Korn (Gemelli): “I bambini sono i più vulnerabili ai danni dell’inquinamento”.
“I bambini più piccoli respirano molto più rapidamente di un adulto. Un bambino di 6 mesi, infatti, inspira circa 24 volte al minuto contro i 12 di una persona adulta, questo vuol dire che, nonostante le piccole dimensioni, sono in grado di inalare una gran quantità di polveri sottili ed altre sostanze tossiche immesse nell’aria. I bambini sono più bassi o trasportati sui passeggini, respirano quindi molto più vicini al suolo ed ai gas di scarico delle nostre auto”
Sono circa 6,5 milioni i bambini che, in Italia, respirano aria malsana esponendosi, loro malgrado, a potenziali gravi rischi per la salute.
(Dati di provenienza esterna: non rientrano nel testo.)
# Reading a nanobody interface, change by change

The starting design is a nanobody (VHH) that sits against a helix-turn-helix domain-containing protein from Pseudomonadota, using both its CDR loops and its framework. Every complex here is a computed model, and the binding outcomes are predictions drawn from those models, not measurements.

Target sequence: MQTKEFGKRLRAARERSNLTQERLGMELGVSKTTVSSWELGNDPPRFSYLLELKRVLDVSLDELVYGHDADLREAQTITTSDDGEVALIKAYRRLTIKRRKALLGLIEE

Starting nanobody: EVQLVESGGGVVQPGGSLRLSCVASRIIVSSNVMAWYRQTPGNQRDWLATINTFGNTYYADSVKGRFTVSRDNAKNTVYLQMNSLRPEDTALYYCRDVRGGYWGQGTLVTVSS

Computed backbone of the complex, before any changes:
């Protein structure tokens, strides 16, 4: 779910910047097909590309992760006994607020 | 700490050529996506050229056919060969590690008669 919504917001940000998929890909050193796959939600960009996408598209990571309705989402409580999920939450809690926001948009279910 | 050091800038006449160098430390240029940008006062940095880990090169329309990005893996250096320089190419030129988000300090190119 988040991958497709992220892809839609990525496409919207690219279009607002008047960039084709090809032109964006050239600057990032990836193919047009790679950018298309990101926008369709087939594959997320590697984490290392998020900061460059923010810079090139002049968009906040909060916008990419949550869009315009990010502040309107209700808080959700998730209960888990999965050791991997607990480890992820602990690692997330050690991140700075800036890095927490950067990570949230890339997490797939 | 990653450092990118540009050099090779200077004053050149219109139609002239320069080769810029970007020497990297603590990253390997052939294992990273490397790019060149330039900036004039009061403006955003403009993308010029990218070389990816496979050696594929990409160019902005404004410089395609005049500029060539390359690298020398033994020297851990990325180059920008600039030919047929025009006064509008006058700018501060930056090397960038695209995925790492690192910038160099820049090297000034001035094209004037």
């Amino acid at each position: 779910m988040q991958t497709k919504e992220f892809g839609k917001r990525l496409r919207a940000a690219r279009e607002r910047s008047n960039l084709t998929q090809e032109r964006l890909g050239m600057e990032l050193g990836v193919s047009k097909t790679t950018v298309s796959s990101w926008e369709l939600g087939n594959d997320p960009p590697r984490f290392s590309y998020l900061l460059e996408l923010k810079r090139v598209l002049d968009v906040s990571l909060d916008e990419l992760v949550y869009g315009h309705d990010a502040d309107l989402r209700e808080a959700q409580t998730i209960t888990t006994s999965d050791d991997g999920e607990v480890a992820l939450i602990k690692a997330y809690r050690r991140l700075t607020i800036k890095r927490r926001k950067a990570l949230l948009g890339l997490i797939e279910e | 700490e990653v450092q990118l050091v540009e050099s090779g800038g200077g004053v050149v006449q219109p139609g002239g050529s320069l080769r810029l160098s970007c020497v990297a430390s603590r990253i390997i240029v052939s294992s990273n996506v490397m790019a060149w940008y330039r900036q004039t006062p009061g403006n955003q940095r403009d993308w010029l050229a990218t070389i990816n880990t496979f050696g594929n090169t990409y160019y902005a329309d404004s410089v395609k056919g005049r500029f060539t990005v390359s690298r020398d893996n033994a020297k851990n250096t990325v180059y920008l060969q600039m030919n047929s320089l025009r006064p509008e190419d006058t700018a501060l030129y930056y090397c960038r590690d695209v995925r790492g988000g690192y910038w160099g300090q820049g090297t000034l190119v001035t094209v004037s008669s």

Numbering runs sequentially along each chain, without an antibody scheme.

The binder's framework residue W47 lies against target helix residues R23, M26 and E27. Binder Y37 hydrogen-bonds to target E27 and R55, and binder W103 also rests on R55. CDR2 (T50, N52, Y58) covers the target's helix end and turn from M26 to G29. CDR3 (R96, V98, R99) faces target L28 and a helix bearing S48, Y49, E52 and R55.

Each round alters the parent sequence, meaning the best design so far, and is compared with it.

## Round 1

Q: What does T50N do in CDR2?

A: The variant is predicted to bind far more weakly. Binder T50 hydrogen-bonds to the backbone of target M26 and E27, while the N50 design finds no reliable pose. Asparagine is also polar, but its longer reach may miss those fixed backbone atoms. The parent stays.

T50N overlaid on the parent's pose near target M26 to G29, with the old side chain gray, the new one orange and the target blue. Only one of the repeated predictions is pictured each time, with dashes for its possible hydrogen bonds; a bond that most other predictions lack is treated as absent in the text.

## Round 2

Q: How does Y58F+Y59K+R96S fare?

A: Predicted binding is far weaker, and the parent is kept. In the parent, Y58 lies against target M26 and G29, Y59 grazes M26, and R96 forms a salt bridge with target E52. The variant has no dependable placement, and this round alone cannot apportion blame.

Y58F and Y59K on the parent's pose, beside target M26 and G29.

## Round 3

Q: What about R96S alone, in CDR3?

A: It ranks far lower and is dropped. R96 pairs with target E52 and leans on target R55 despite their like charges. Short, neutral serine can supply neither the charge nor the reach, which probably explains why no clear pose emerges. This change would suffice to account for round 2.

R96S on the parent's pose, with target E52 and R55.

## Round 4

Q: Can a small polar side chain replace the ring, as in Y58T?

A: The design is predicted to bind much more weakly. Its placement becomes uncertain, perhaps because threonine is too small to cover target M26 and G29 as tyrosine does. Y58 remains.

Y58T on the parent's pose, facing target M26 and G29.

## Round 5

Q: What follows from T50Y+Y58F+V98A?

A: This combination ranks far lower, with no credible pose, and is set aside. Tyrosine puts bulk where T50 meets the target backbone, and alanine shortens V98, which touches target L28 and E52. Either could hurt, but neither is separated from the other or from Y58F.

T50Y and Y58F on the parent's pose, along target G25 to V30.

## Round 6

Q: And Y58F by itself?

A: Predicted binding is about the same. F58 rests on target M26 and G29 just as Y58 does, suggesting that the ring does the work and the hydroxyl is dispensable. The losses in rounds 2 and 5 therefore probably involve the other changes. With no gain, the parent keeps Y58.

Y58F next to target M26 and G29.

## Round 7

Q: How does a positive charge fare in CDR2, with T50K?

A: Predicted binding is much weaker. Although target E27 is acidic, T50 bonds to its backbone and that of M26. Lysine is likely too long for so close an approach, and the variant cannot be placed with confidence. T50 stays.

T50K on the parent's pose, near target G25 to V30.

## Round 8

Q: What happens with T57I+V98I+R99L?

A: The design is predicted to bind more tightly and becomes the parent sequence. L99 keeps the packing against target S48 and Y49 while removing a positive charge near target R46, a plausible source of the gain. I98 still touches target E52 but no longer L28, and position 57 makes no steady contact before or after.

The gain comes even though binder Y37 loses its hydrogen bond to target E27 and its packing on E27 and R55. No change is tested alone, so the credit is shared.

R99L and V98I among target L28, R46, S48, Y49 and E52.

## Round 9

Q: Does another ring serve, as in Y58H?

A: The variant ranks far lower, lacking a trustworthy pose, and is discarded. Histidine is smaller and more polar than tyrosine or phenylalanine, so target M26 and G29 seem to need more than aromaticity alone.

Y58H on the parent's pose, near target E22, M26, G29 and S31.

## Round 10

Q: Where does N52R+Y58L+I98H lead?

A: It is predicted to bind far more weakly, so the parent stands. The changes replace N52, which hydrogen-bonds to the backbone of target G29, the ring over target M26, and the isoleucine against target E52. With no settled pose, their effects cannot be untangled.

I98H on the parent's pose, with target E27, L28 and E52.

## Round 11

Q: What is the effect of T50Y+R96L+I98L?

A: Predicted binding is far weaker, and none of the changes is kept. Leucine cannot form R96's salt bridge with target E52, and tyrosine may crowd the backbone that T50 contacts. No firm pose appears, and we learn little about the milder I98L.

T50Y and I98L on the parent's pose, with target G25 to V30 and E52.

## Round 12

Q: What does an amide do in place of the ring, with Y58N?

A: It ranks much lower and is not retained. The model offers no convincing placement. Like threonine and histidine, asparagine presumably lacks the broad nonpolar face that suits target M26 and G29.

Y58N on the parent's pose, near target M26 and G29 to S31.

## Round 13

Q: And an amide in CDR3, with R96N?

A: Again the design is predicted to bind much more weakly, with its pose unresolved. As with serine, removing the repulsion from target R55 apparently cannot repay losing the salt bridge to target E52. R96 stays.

Sono quelli che risiedono nei 29 agglomerati urbani in cui si sforano i limiti sanciti dalla Corte Ue.
A dirlo, sono i legali di Consulcesi, il pool di avvocati che ha intrapreso la prima azione legale collettiva per ristabilire il diritto a respirare aria pulita. L’azione legale, consultabile sul sito Aria pulita, vale per i 3.384 i comuni italiani che non hanno rispettato i limiti imposti dalla Direttiva Comunitaria n. 2008/50/CE.
Partendo dal preoccupante aumento tra i giovanissimi delle patologie respiratorie e leucemie, l’Organizzazione Mondiale della Sanità evidenzia come i bambini siano maggiormente esposti ai rischi dell’inquinamento dell’aria.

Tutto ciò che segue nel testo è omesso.